I'm not thrilled with the way things are going, but I have no excuse to sit around and whine about it. Since I'm definitely not part of the solution, I'm probably part of the problem. I would find it very hard indeed to argue that I'm a useful member of society.
Since my moral code forbids my bellyaching (for today anyway), and since I'm too lazy to actually do anything about it, my only choice is to move to another country. I figure I better get out soon, since I have eczema and can't get the smallpox vaccination.

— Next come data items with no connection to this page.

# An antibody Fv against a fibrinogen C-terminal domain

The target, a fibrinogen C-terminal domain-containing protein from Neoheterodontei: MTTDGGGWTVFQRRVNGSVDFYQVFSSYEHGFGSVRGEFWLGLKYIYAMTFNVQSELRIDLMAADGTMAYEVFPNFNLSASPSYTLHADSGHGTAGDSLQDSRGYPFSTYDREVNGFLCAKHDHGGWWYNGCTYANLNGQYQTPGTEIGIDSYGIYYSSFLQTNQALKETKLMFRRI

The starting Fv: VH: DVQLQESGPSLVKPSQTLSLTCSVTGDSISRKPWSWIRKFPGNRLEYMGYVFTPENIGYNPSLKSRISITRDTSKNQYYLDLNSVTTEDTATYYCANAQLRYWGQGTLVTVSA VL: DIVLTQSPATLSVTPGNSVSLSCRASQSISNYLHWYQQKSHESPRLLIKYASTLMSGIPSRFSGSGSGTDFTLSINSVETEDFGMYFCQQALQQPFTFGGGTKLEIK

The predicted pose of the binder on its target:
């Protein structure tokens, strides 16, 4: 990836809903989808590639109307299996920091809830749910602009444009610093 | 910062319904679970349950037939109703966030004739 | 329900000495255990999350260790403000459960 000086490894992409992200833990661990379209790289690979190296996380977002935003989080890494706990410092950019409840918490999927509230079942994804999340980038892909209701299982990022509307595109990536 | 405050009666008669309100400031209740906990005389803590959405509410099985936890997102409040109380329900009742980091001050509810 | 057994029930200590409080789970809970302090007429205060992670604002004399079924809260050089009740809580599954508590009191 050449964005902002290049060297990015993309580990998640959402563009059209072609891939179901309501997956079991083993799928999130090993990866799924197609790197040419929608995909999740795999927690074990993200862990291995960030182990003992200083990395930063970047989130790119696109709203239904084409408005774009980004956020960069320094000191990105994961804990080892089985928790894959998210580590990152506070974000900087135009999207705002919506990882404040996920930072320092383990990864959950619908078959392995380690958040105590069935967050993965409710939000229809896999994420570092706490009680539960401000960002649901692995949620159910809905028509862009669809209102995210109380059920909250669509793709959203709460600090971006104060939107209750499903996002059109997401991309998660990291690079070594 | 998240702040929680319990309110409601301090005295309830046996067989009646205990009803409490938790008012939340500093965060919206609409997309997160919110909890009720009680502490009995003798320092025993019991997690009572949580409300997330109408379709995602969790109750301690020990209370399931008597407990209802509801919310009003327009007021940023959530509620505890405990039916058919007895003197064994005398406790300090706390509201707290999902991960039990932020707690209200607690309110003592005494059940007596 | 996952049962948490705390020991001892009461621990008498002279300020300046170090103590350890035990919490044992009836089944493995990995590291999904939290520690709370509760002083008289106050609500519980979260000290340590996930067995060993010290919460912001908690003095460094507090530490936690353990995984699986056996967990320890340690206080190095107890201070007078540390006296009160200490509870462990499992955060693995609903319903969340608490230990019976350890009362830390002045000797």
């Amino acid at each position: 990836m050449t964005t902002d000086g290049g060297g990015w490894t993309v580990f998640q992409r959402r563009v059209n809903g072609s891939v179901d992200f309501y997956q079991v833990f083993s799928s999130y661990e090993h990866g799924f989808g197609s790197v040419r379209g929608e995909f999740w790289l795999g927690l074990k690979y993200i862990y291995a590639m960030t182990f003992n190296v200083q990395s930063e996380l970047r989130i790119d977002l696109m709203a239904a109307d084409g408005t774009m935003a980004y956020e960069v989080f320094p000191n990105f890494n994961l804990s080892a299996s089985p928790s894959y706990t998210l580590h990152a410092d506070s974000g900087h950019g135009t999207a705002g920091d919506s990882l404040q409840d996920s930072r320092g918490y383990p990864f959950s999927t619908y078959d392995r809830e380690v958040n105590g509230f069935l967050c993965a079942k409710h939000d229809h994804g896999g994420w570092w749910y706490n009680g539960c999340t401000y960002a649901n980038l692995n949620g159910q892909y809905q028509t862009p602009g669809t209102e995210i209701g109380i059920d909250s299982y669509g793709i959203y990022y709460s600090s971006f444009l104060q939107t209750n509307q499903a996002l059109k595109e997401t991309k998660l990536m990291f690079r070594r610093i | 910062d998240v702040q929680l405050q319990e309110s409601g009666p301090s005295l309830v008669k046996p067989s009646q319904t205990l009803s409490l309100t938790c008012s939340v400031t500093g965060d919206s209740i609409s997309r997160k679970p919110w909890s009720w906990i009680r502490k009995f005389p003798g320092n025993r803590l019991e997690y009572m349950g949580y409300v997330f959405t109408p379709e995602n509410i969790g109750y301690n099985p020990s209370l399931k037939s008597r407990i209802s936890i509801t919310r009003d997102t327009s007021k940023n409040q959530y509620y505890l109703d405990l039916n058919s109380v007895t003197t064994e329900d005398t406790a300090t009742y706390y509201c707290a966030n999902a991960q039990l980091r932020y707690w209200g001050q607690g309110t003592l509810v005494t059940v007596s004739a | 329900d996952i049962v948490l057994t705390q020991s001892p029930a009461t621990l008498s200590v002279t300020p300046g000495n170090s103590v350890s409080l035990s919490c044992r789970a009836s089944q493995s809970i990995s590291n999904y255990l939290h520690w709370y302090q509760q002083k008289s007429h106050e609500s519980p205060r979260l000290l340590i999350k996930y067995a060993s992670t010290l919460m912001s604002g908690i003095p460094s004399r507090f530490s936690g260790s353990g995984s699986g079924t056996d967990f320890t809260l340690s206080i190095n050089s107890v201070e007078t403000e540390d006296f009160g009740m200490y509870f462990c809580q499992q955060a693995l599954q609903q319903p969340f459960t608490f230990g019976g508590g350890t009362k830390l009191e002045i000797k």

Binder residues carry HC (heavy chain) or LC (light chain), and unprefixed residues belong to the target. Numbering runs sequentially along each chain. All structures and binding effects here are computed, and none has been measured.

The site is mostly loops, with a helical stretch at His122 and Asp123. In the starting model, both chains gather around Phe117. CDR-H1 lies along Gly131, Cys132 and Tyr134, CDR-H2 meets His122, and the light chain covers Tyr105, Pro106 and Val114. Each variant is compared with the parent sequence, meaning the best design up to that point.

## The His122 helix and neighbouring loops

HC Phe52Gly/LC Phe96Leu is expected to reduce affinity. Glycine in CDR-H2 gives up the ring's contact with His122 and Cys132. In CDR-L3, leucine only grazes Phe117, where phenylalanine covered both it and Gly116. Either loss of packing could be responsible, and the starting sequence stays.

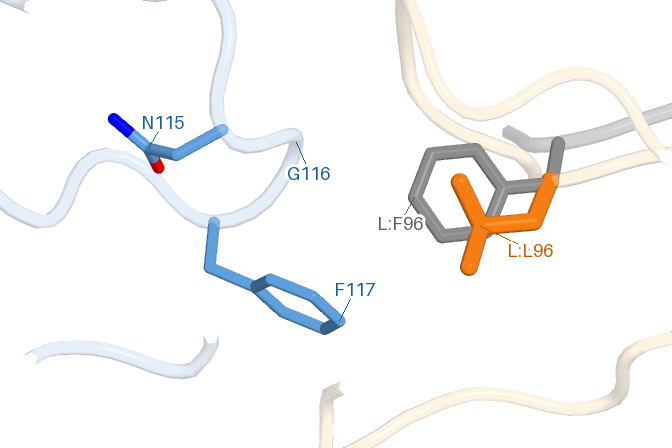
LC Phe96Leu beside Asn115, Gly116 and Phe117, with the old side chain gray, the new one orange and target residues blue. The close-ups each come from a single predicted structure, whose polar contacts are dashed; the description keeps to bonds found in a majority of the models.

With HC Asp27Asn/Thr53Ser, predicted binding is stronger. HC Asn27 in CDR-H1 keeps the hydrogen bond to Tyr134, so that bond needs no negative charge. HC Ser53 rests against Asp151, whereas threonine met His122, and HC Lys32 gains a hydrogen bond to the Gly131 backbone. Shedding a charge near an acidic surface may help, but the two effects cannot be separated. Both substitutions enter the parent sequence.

What country? Tough call. Immigration policies and visa availabilities aside, here are my top choices.
Norway
I've actually been to Norway. I love it. I actually love the whole Scandinavian region. As my few friends are certainly sick of hearing, my goal is to get rich and build a castle in Norway. Apparently my goal also involves getting rich by drinking scotch and playing video games til 3AM every night. Regardless, we're talking about a country that has rugged terrain, a great educational system, banned the Power Rangers, and walked out of the Kyoto talks because the U.S. refused to cut back on greenhouse emissions. I'm also convinced that I'm really a Viking. It's possible. It's also quite possible I'm a Leprechaun, but that's nowhere near as cool. Just a little creepier.
Japan
I've never been there, but if pop culture has taught me one thing, it's that Japan is basically just like Blade Runner/Black Rain/any William Gibson novel. Flying cars, chips in my brain, lots of rain and neon, and hot Asian girls. Hot Asian girls dressed as schoolgirls. Hot Asian girls dressed as strippers dressed as schoolgirls. What other country can I walk around in a slick suit with a samurai sword strapped to my back? You can do that in Tokyo, right?
Canada
All right, so they hate us now. Just because we dropped some bombs on their boys and don't want to acknowledge the fact that maybe we screwed up. But I can probably hide my American traits and blend in with Canadian society. I'd just have to wear a lot of flannel and listen to Gordon Lightfoot all the time. If I did the Canadian thing, I'd probably be a mountain man. I guess I'd be called a "Trapper". Living off the land, making my clothes from the skins of wildebeests that I trapped. Bear, cougar, spider monkeys, etc. I'm assuming I'd still have a broadband connection, of course.
Greece
I don't have any real reason to live in Greece, except that I was there over Christmas and learned enough Greek to be able to order myself beer, coffee, and cigarettes. I can't imagine what else I would need. Perhaps I can sneak into the country with the proud young Olympians. I'll pose as a track and field guy. I always thought the pole vault looked kind of fun. I always had a soft spot for Olympic events that look like they're based on old Warner Brothers cartoons. Or maybe I could compete in the Gymkata event.
Morocco
I was at the dentist's the other day (I'm always at the dentist·apparently my teeth are made of pudding) and my dentist had a big TV in the dental room. It was tuned into AMC, which was playing Havana with Robert Redford. Apparently my dentist also got a new video camera for Christmas·some tiny thing that goes into my mouth and is operated by foot controls. This allows me to watch TV and see the gaping holes being drilled into my last remaining teeth. Very unsettling. Anyway, I'd never seen Havana, but I couldn't help thinking how cool Robert Redford looked, sitting in a Cuban bar playing cards and smoking. In my ultimate coolest possible moment, I could never look that cool. However, I'm scared of Cuba, so I'm thinking I could try to pull the same thing off in Morocco. Do the whole Casablanca thing. I'd get to wear a hat and smoke and play cards all day. Is Morocco still a real country? It gets pretty hard to keep track of what's going on with political geography in Africa, Eastern Europe, and West Virginia. I'm just a stupid American. No wonder the rest of the world hates us.